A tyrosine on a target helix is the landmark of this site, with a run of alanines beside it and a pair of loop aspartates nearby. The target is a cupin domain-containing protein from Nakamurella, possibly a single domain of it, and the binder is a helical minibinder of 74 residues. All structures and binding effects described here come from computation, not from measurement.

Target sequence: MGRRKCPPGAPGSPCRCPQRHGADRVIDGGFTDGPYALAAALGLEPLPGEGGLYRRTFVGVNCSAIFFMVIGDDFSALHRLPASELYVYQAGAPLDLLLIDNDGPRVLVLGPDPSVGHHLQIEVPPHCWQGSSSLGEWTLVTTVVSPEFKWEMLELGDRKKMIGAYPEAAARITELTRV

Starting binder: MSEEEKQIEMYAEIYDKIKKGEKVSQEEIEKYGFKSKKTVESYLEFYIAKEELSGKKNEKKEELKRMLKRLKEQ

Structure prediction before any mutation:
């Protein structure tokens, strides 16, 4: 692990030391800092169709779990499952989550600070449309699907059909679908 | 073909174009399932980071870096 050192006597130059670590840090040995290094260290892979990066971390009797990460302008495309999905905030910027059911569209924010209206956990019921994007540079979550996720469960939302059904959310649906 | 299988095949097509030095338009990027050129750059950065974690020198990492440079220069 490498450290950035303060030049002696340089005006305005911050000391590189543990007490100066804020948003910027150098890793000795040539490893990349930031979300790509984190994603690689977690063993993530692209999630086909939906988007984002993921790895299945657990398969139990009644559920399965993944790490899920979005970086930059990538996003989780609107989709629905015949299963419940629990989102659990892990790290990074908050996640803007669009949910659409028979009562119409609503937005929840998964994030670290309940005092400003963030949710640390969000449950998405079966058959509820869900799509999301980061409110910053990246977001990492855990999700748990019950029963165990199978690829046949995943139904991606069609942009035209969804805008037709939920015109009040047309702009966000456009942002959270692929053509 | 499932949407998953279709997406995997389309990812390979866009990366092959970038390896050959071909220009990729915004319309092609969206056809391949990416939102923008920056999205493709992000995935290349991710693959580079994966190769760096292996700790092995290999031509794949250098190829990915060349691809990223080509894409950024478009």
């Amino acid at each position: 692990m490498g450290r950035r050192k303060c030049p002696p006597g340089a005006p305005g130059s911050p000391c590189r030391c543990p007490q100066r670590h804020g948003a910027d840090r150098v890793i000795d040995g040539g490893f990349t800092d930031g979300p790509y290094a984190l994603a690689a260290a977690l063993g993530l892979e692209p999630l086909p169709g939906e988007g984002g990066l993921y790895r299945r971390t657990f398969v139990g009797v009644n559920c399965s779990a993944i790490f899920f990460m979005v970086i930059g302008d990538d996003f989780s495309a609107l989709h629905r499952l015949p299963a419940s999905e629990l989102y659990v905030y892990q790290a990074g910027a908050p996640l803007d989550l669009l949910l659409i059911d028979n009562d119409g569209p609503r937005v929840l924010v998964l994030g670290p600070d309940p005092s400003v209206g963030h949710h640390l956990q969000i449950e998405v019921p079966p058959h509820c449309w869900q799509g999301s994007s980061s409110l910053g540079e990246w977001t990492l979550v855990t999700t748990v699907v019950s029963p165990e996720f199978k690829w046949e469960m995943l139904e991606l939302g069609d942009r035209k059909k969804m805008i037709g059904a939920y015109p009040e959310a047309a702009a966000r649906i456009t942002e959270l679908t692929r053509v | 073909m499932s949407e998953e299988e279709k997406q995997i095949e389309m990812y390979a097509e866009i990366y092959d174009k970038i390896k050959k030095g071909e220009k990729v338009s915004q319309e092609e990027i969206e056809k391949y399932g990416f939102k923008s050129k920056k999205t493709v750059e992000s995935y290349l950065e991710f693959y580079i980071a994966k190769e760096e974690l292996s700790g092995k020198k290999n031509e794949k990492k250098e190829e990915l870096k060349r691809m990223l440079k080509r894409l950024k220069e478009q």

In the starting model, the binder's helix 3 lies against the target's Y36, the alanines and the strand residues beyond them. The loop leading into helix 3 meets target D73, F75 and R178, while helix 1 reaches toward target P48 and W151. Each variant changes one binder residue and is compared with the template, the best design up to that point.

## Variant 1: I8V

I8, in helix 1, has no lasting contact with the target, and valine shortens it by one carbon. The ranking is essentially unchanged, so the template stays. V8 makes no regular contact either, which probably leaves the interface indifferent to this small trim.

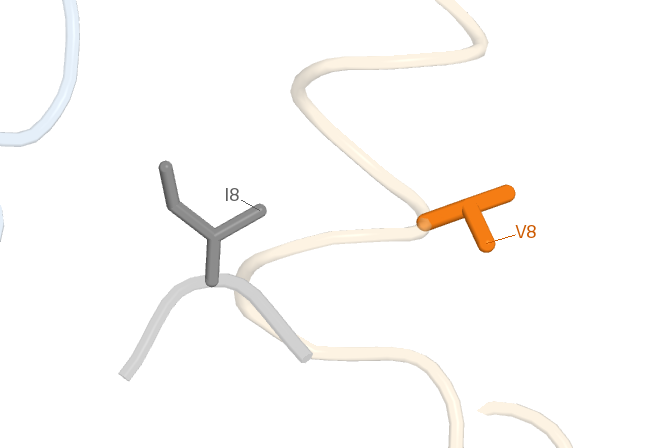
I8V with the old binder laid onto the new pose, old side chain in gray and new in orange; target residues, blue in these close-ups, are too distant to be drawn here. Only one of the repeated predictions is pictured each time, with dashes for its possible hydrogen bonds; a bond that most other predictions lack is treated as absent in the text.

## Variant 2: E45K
---
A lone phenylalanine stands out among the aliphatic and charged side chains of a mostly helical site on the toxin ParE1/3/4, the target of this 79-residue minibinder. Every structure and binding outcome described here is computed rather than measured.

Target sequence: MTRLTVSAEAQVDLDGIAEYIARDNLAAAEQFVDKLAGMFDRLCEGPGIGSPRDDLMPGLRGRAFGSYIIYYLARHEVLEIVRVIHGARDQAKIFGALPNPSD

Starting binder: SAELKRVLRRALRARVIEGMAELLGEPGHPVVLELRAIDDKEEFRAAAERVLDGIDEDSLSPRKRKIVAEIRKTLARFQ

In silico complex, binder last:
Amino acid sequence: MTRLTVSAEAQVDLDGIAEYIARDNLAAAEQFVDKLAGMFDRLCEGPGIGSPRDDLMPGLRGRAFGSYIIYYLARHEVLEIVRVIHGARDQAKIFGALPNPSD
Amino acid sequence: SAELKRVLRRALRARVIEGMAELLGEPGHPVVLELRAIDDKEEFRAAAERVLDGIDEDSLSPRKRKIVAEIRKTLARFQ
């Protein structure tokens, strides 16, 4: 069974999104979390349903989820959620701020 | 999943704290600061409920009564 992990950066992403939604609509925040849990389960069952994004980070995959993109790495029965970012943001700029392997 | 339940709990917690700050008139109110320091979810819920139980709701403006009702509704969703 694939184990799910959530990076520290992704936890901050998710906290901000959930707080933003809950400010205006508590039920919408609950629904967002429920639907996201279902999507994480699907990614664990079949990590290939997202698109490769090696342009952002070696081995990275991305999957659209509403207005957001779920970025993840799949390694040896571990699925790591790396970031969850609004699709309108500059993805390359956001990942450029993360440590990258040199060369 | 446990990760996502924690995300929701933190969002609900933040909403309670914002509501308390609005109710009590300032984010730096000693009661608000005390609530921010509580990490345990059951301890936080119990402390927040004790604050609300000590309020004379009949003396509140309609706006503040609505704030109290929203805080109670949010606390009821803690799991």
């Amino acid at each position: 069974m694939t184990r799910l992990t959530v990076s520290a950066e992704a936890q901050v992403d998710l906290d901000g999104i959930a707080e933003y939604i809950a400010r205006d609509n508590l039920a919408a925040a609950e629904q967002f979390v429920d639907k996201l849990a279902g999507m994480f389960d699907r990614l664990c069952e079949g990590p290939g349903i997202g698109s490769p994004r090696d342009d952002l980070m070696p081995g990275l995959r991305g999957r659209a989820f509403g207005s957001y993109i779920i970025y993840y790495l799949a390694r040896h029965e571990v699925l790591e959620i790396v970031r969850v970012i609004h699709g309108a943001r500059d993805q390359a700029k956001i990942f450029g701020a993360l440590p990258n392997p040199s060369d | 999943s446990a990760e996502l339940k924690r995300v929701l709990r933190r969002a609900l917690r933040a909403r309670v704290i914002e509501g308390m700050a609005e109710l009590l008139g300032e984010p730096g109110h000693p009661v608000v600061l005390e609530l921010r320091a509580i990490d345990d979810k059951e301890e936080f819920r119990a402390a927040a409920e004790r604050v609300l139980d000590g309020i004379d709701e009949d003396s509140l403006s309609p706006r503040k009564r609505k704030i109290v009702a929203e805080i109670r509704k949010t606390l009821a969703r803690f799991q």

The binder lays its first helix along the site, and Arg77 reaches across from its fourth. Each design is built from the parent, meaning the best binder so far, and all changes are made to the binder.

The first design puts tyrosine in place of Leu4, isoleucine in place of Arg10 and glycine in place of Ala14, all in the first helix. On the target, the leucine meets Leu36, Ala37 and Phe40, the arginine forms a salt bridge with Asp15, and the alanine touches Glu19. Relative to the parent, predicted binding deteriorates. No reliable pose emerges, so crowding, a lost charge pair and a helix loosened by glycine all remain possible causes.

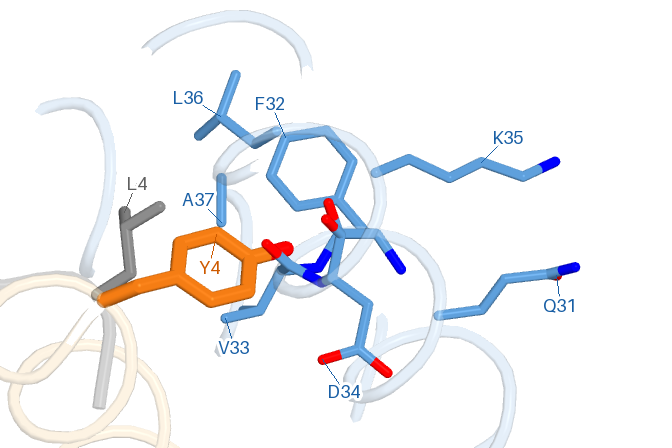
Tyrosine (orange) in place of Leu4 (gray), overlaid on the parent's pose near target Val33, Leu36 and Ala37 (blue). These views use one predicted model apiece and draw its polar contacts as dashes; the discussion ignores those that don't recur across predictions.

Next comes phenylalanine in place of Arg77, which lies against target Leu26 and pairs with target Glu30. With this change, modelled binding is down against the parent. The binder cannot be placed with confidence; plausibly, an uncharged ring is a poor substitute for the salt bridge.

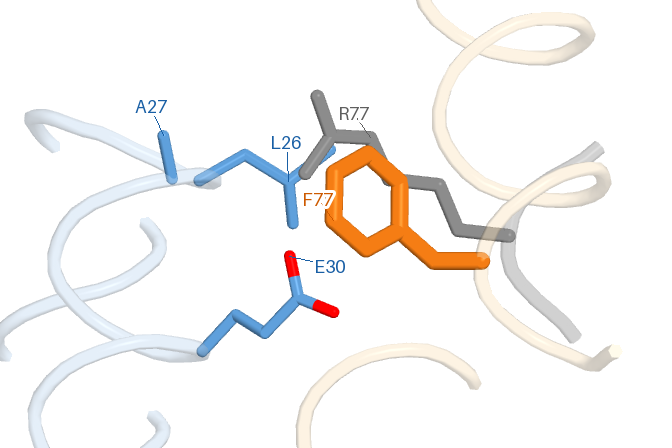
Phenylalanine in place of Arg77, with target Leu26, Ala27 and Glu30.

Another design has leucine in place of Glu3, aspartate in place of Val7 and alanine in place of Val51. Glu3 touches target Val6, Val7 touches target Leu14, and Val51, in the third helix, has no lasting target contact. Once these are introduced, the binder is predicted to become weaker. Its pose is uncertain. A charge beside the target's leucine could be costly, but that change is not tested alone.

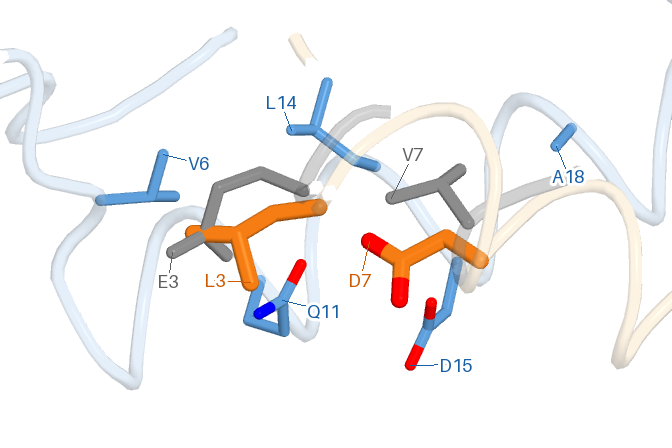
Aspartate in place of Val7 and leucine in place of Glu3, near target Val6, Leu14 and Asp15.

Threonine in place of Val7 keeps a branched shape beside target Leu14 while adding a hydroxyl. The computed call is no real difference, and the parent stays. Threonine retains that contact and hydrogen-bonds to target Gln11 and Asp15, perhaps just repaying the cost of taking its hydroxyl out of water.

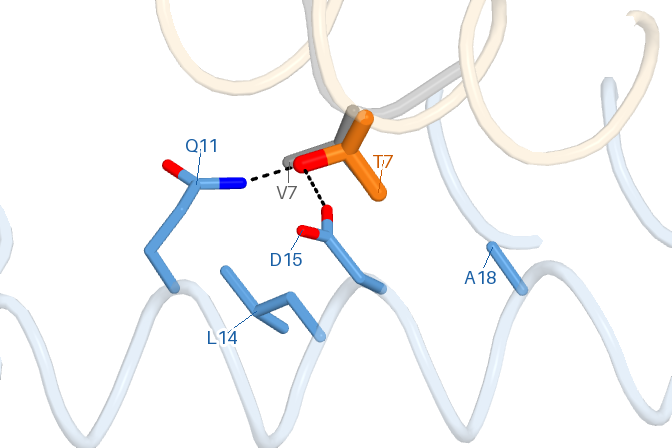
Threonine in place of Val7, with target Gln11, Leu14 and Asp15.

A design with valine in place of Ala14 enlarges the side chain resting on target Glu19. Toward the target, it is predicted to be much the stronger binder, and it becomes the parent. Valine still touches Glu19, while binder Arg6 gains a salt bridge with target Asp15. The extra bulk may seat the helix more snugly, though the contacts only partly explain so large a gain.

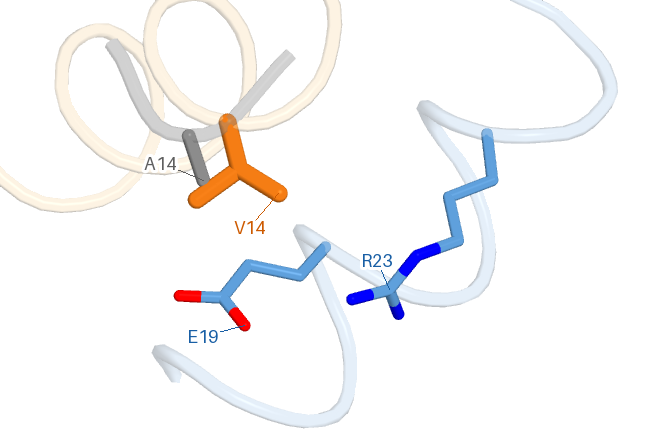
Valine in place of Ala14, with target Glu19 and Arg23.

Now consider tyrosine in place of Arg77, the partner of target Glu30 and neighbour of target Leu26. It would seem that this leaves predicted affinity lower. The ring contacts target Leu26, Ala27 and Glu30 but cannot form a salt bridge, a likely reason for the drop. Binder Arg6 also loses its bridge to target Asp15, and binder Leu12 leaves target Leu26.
---
◆ **Exercise description**
Among the entries above, say how many lines hold the word "sequence". No other words belong in the answer.

◆ **Answer box**
4